If there’s any virus genetic material in the sample – dead or alive – the reaction will start amplifying it, and the florescent probes will attach to the copied genetic material and begin fluorescing. The thermocycler shows a positive result once it has amplified the signal enough to detect the florescence.

PCR has been an instrumental technique during the COVID-19 pandemic, but it’s been a workhorse of biology for decades before that.

Tiny samples of DNA from a crime scene that once could never have been detected can be amplified and compared with DNA from suspects or a DNA database.

“They found a bacteria that could survive at these really ridiculous temperatures and then used that particular enzyme to make copies of DNA at very high temperatures.”

Ian Mackay

Researchers have designed primers that look for antibiotic resistance in bacteria and doctors use PCR to test for tiny concentrations of malaria in the blood.

Scientists are even able to do PCR on novel viruses long before they’ve seen what they look like. Once a newly discovered virus has been sequenced, a well-designed PCR test allows the researchers to find more of the virus to eventually grow it in a lab and characterise it.

Ancient DNA is another field in which PCR was instrumental.
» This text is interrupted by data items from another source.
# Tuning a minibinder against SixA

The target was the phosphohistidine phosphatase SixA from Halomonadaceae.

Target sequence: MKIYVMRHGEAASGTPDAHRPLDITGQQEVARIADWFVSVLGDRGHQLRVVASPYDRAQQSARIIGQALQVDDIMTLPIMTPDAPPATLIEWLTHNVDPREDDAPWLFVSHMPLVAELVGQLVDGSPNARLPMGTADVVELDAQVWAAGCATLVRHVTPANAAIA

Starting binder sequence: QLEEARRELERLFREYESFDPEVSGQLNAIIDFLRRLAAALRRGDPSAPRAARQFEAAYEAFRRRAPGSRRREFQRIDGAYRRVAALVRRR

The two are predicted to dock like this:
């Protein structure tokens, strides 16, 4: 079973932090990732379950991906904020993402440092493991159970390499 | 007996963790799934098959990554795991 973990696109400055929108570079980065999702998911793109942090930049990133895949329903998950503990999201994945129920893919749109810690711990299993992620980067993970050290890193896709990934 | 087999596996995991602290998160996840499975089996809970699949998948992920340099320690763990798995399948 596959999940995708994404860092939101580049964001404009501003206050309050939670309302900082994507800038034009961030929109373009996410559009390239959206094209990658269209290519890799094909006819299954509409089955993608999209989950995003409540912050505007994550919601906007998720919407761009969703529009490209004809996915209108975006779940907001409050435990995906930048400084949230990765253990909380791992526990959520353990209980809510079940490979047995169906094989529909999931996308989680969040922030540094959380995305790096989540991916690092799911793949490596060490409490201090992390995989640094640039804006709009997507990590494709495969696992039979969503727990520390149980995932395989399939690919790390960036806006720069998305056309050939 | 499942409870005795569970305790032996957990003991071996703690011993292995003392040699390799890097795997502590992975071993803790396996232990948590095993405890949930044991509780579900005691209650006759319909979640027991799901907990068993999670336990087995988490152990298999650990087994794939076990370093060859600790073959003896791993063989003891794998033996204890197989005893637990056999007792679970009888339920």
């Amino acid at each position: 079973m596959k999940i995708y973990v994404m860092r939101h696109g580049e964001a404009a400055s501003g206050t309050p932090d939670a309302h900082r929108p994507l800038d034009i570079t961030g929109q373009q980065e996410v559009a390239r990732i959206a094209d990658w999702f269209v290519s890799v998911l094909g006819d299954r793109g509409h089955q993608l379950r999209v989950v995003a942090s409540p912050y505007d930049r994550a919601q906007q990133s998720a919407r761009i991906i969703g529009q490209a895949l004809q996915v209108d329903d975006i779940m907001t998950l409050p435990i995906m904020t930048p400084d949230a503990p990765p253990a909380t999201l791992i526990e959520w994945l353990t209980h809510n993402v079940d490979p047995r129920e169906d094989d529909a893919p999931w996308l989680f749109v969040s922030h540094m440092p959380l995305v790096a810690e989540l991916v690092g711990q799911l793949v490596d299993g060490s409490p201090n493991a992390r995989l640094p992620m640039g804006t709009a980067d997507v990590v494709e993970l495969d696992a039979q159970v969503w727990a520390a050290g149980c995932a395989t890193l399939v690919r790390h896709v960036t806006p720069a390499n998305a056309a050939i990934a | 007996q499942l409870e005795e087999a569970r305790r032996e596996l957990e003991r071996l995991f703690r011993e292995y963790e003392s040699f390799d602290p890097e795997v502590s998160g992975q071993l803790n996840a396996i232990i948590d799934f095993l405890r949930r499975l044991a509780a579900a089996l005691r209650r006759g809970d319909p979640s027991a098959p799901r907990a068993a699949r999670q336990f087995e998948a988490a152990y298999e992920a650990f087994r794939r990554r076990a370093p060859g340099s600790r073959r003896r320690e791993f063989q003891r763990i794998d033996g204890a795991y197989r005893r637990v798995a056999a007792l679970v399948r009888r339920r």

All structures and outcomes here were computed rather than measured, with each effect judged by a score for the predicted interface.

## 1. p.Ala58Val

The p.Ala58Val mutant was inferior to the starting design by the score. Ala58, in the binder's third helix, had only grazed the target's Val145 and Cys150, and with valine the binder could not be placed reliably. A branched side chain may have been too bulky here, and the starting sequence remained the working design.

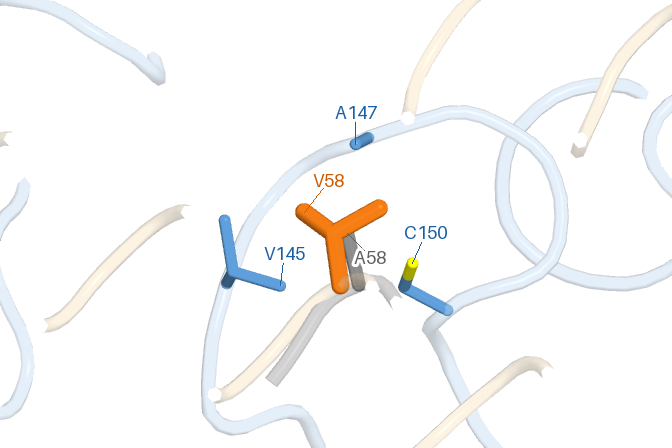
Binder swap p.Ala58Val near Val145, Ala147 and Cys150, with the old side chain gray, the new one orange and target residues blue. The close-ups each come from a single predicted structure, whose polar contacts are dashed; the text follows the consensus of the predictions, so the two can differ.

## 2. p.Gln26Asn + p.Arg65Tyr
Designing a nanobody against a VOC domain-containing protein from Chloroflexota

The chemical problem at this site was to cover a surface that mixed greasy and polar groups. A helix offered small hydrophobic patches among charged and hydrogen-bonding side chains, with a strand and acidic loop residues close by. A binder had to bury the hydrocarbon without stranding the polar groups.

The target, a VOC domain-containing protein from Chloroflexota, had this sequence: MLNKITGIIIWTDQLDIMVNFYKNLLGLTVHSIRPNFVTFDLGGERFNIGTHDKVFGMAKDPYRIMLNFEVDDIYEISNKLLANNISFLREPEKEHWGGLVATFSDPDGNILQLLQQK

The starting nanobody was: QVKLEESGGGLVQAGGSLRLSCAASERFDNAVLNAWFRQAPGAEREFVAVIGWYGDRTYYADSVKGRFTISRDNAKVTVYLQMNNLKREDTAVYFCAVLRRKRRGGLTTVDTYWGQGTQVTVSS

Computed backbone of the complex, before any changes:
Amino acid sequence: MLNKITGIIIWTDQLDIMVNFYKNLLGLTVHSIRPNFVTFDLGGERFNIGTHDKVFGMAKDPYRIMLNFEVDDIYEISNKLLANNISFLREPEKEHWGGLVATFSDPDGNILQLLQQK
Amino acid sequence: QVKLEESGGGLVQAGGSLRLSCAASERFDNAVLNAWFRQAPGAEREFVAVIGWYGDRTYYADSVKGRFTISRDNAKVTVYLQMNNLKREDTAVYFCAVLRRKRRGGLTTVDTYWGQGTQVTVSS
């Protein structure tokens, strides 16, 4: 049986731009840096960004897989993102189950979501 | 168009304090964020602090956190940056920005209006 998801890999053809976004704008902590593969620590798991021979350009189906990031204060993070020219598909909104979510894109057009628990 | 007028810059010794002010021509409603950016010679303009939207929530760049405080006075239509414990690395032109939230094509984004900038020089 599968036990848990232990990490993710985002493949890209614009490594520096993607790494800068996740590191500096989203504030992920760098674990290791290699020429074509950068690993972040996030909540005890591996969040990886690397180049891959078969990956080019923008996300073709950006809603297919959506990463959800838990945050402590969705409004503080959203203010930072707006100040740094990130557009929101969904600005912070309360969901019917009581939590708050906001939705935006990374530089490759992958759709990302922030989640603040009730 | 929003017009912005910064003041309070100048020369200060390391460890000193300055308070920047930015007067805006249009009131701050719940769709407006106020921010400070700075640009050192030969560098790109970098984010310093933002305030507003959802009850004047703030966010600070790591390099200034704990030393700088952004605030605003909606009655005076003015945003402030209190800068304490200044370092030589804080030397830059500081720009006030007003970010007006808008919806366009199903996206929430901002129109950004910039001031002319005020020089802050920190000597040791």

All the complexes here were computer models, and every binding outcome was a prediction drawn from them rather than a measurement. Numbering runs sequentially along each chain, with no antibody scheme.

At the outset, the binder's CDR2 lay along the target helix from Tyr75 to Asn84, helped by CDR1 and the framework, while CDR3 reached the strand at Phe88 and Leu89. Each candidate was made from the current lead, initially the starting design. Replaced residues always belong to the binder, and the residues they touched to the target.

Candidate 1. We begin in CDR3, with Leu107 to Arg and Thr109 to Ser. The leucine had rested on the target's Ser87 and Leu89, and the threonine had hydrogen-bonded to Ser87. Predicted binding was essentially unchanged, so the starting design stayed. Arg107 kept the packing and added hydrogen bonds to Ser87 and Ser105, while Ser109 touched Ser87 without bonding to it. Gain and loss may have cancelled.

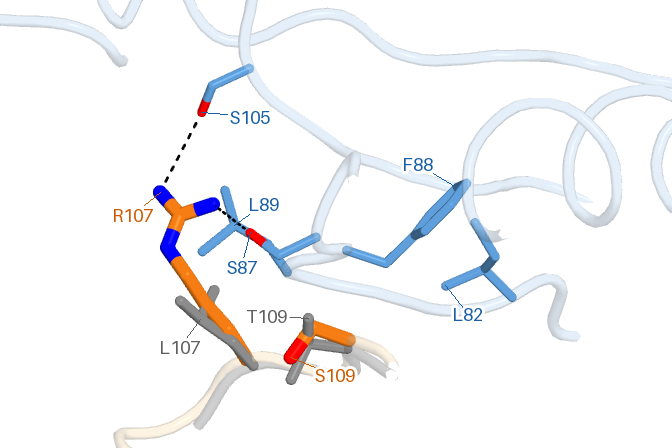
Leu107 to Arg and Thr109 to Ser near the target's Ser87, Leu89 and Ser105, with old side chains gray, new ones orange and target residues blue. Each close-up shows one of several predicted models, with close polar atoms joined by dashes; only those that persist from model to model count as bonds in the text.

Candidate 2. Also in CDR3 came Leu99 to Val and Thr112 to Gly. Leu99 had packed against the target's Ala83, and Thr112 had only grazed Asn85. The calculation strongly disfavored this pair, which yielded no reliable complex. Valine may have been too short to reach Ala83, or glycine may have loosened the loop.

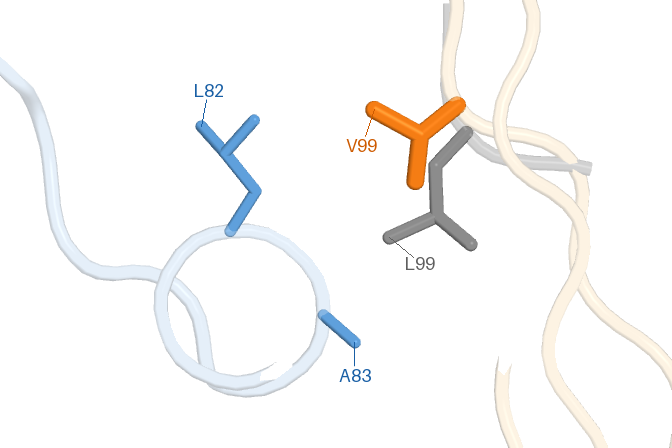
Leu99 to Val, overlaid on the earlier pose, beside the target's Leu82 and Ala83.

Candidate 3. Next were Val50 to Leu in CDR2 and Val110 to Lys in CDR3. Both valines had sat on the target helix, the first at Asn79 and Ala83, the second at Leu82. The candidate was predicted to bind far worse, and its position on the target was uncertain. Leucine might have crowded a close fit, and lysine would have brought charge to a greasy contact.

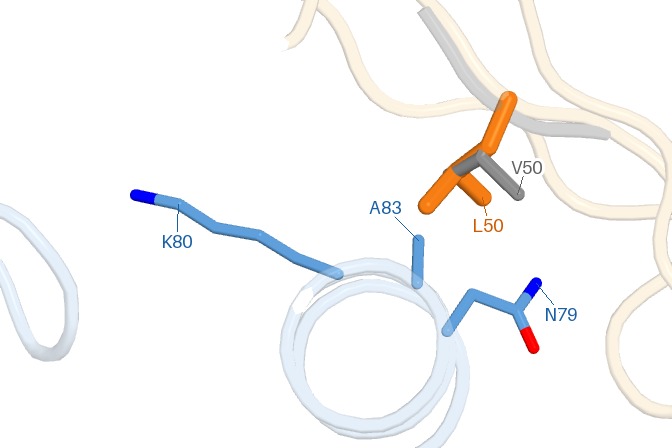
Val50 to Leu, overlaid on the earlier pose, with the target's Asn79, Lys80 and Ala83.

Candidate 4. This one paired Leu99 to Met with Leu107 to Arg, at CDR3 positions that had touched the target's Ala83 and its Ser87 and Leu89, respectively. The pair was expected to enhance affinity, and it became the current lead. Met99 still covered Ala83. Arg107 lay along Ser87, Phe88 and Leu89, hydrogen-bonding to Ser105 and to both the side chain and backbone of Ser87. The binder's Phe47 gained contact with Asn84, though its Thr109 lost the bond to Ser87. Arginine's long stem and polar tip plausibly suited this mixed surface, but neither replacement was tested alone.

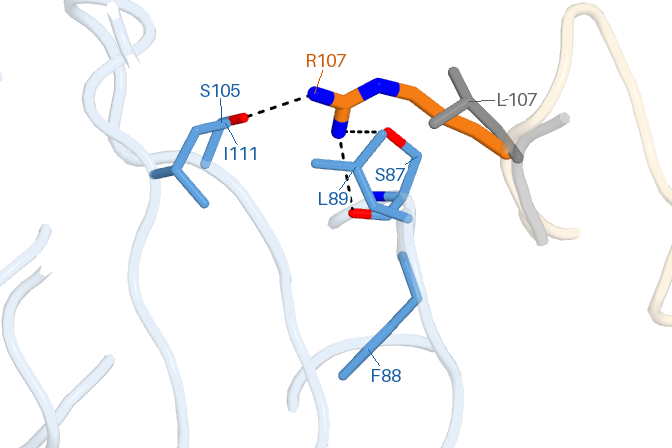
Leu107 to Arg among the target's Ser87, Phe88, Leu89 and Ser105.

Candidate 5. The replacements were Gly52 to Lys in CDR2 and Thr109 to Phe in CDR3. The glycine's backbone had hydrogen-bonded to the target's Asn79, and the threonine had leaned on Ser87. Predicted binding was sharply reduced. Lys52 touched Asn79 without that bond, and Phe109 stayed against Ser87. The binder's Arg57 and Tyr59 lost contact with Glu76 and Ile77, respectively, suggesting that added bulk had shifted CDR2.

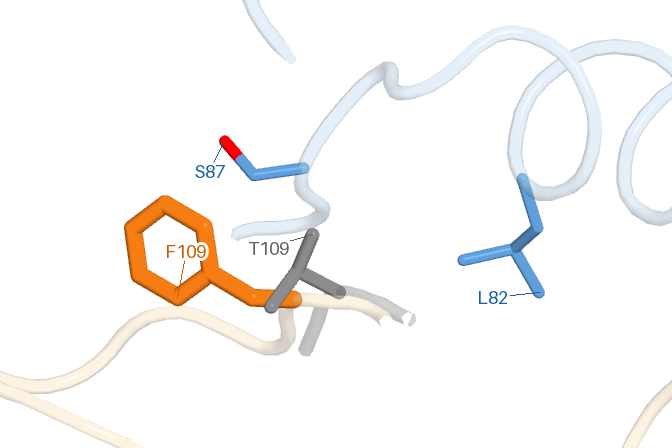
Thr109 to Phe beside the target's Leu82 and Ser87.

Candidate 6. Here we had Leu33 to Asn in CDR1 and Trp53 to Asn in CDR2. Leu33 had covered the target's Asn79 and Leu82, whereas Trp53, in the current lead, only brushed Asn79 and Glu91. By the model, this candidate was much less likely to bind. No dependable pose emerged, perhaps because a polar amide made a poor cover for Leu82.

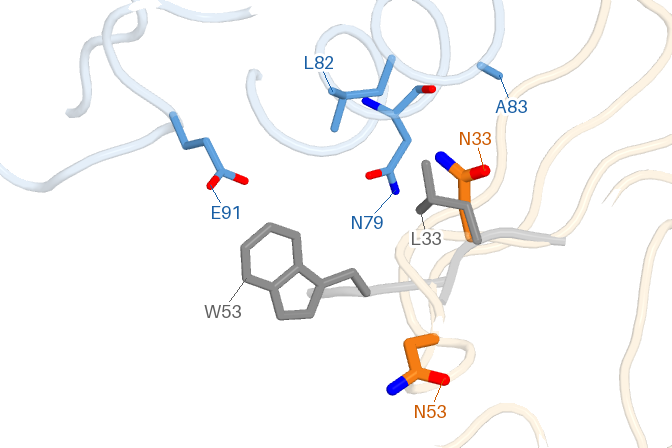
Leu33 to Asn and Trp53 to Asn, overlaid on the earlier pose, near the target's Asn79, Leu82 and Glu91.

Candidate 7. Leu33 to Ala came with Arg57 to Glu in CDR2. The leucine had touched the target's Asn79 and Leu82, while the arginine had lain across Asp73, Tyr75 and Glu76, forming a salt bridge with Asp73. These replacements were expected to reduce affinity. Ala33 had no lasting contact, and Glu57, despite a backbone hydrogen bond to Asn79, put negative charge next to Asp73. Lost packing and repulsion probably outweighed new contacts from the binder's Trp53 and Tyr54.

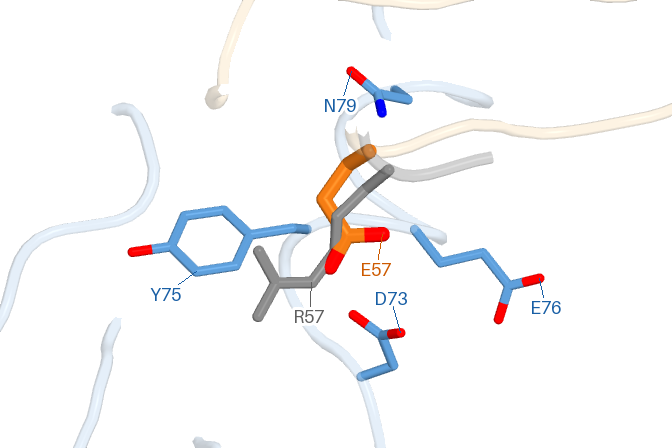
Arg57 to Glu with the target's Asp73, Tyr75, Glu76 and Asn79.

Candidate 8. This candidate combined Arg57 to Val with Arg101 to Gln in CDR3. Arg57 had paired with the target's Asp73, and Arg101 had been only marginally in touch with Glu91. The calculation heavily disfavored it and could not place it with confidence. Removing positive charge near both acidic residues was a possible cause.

Paleogeneticists retrieve and analyse genomes that are thousands of years, or more, old such as Egyptian mummies and creatures found in permafrost.

“The ancient field benefited enormously through the development of the PCR technique,” says Griffith University palaeogeneticist Sally Wasef.

“However, PCR technique is no longer used in ancient DNA as it has many drawbacks and got replaced with second generation sequencing.”

Wasef explains that because ancient DNA is so highly damaged, it made it hard for PCR to amplify the small fragments.

“The ancient field benefited enormously through the development of the PCR technique.”

Sally Wasef

There’s also the obvious problem – you need to know at least a small section of the genetic sequence before you can do a PCR analysis. This is great if you want to quickly and easily check if your sequence is in the sample you’re testing, but not so ideal if you’re looking at something completely new.

This isn’t an issue with the incredibly well sequenced SARS-CoV-2 genome, and it can even be a bit of an advantage. Not all labs or countries use the same primers and probes and the discovery of the ‘UK strain’ of the virus was due to a lab realising that one of their target sequences was no longer being picked up by the test.

The new strain was quickly genetically tested and the UK raised the alarm.

COVID-19 may have put the spotlight on PCR, but for doctors, scientists and researchers, the reaction has been a trusty workhorse for decades. The silver lining of COVID-19 is that one day the general public might see PCR the same way.